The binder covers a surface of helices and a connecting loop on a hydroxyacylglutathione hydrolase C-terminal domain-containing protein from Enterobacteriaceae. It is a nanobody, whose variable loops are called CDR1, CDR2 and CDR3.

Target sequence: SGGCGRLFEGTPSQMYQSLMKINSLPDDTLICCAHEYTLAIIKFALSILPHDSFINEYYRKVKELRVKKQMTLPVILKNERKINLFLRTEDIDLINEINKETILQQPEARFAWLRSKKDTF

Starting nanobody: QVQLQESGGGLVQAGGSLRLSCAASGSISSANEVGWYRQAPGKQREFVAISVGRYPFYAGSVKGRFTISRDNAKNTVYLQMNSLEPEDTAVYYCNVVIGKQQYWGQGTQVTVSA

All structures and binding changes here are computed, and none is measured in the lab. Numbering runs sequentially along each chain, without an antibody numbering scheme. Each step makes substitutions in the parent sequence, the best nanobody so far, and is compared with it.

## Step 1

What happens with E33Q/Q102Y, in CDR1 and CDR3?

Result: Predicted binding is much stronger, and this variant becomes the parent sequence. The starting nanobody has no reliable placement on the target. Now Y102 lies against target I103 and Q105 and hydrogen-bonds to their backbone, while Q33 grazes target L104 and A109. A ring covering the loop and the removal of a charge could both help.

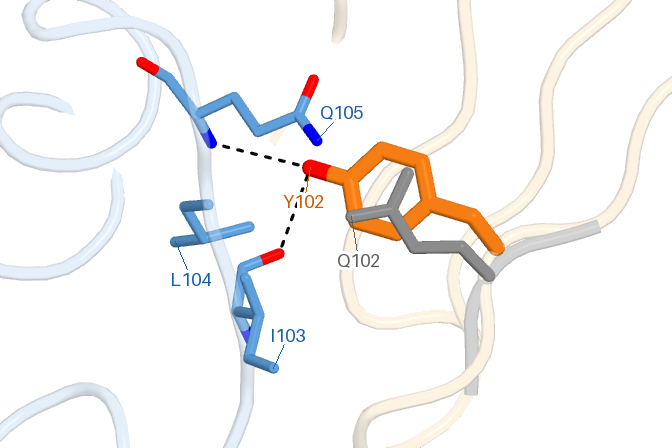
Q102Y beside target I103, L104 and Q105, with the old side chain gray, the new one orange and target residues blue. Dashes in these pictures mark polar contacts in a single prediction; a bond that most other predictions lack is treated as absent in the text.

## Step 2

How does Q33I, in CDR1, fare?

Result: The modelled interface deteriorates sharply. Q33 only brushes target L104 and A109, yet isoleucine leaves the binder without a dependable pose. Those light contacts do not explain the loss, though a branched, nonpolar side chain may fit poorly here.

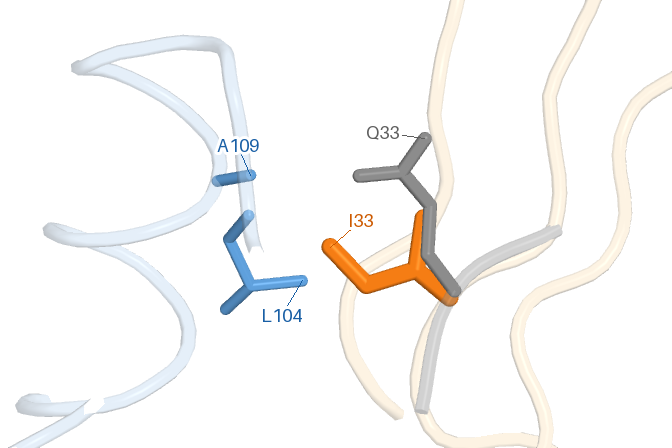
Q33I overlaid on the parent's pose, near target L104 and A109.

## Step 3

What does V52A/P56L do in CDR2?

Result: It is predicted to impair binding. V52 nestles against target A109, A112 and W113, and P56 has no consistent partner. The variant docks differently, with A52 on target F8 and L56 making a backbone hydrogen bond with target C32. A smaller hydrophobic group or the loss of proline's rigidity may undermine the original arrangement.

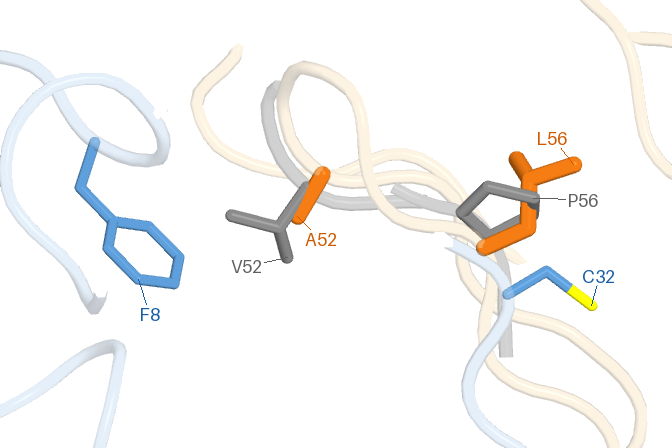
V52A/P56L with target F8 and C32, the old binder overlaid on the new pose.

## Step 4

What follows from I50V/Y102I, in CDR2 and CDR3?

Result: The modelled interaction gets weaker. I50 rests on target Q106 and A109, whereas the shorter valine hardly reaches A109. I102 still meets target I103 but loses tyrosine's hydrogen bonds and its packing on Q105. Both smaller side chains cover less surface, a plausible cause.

★ ★ ★ ★

■ PROBLEM TO SOLVE
Reproduce every line of the records containing the string "What".

■ SOLUTION BELOW
What happens with E33Q/Q102Y, in CDR1 and CDR3?
What does V52A/P56L do in CDR2?
What follows from I50V/Y102I, in CDR2 and CDR3?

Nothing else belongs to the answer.